Banlieue est, Jean-Baptiste Ferrero

Banlieue est de Jean-Baptiste Ferrero

©Karine Fléjo photographie

Une enquête menée en banlieue par un détective à la gouaille savoureuse et aux méthodes pas toujours très catholiques.

Meurtres en banlieue

Quand Thomas Fiera, détective aux manières pas toujours très orthodoxes, revient dans sa banlieue natale à l’occasion de l’enterrement d’un ami, il constate que ces dernières années tout s’y est dégradé. Violence, corruption, drogue, radicalisation, il peine à comprendre comment on peut encore avoir envie d’y vivre. C’est pourtant le cas d’un autre copain d’enfance rencontré à l’enterrement, Philippe Boissot. Depuis tout petit, il n’a pas quitté la cité des Myosotis. Aujourd’hui il s’occupe des jeunes du quartier au sein d’une association, désireux de les aider à sortir de ce ghetto.

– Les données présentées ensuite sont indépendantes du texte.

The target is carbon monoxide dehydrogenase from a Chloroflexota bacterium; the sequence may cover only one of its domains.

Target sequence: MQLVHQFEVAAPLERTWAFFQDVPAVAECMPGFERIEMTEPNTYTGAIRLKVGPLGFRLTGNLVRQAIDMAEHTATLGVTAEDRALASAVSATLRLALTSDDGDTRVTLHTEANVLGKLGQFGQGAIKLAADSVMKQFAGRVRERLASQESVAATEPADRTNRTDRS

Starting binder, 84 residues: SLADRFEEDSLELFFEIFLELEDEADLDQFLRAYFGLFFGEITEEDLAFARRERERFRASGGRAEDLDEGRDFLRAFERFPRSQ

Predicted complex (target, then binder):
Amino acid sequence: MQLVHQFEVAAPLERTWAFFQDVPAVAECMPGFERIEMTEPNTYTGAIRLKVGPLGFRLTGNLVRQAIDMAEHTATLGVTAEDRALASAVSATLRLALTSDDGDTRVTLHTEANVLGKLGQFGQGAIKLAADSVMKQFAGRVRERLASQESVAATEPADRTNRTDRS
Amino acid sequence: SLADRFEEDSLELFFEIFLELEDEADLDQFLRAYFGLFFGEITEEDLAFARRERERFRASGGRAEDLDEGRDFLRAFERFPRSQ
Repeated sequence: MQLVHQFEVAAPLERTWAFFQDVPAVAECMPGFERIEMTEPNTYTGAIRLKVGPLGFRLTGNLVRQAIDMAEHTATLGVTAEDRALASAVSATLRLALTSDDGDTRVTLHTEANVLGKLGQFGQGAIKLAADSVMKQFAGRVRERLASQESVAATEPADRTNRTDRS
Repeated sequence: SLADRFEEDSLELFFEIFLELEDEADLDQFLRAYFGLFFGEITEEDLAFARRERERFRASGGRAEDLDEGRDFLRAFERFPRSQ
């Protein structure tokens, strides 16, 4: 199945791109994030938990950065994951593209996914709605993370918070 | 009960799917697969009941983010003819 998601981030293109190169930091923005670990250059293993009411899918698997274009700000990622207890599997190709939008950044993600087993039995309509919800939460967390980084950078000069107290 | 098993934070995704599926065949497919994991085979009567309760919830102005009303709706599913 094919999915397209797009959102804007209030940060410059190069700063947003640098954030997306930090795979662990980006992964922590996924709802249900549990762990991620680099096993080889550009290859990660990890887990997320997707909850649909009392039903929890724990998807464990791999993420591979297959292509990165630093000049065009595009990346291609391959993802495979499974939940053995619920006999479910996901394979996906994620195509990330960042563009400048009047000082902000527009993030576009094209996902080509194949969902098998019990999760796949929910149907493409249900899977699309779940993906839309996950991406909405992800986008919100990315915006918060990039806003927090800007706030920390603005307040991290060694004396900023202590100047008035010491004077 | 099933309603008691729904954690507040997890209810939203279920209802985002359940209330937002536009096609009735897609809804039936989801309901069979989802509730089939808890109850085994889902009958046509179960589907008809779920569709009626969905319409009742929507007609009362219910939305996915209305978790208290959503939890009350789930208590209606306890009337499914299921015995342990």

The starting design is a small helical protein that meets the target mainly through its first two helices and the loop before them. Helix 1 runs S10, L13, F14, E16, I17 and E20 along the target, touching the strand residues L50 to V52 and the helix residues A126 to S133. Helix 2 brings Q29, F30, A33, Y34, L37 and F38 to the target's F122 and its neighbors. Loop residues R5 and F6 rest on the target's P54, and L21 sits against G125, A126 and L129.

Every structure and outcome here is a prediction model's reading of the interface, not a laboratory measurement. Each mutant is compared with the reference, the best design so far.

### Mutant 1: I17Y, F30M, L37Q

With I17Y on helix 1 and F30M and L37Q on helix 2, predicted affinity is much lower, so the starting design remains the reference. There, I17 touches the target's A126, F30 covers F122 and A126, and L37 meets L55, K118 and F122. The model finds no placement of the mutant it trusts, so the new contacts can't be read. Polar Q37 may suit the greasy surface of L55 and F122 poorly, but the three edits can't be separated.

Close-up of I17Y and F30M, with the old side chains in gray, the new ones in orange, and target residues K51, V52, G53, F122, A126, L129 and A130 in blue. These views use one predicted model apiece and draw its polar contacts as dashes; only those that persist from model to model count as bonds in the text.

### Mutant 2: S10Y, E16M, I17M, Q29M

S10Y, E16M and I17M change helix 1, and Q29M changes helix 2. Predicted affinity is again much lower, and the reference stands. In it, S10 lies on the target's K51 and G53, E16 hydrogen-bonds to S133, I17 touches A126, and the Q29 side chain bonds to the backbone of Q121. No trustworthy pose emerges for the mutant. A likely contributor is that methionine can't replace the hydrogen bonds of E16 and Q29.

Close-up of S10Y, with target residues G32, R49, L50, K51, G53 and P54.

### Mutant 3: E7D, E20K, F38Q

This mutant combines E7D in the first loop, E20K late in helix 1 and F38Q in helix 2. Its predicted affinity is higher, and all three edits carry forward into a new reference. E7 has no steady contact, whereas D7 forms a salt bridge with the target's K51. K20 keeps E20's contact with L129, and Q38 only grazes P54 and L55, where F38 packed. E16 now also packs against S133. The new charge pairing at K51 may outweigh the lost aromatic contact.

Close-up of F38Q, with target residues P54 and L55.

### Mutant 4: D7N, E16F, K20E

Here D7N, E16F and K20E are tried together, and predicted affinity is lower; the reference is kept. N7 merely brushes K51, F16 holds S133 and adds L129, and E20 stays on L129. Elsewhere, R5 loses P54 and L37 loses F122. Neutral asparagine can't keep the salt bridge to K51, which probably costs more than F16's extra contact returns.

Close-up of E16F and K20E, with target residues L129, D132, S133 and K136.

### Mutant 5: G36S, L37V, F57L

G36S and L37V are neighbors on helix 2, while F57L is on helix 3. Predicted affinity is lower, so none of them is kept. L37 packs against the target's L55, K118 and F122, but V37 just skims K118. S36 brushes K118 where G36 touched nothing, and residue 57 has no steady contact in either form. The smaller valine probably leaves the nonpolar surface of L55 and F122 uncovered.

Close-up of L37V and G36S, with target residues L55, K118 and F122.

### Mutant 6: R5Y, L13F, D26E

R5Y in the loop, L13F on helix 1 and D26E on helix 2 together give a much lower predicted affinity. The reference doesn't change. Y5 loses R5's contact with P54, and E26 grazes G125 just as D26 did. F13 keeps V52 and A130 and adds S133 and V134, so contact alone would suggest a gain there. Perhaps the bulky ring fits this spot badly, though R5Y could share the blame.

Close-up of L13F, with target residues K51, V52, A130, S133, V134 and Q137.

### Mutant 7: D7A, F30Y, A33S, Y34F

Aussi, quand dans les caves, Philippe découvre un stock de drogue destinée aux jeunes du coin, butin d’un petit caïd local, un certain Chérifi, cela le met hors de lui. Et de tout détruire.

Alors forcément, quand quelques jours plus tard, Thomas Fiera apprend que son pote Philippe a été retrouvé mort, atrocement mutilé, pendu par les pieds à un lampadaire, il pense aussitôt à des représailles de Cherifi. Il va lui falloir mener l’enquête, d’autant que la police, soucieuse de ne pas déclencher d’émeutes en débarquant avec ses hommes en uniforme dans la cité, a préféré lui confier l’affaire. Et puis, à quelques mois des élections, insécurité et émeutes feraient désordre dans le paysage politique. Le maire préfère éviter ce genre de vagues. Mais cette enquête se révèle être plus compliquée que prévu. Trafic de drogue, rivalité entre gangs, magouilles politiques et fanatisme religieux sont autant de pistes possibles pour Fiera et ses acolytes. D’autant que les personnes qui acceptent de lui parler sont tuées les unes après les autres…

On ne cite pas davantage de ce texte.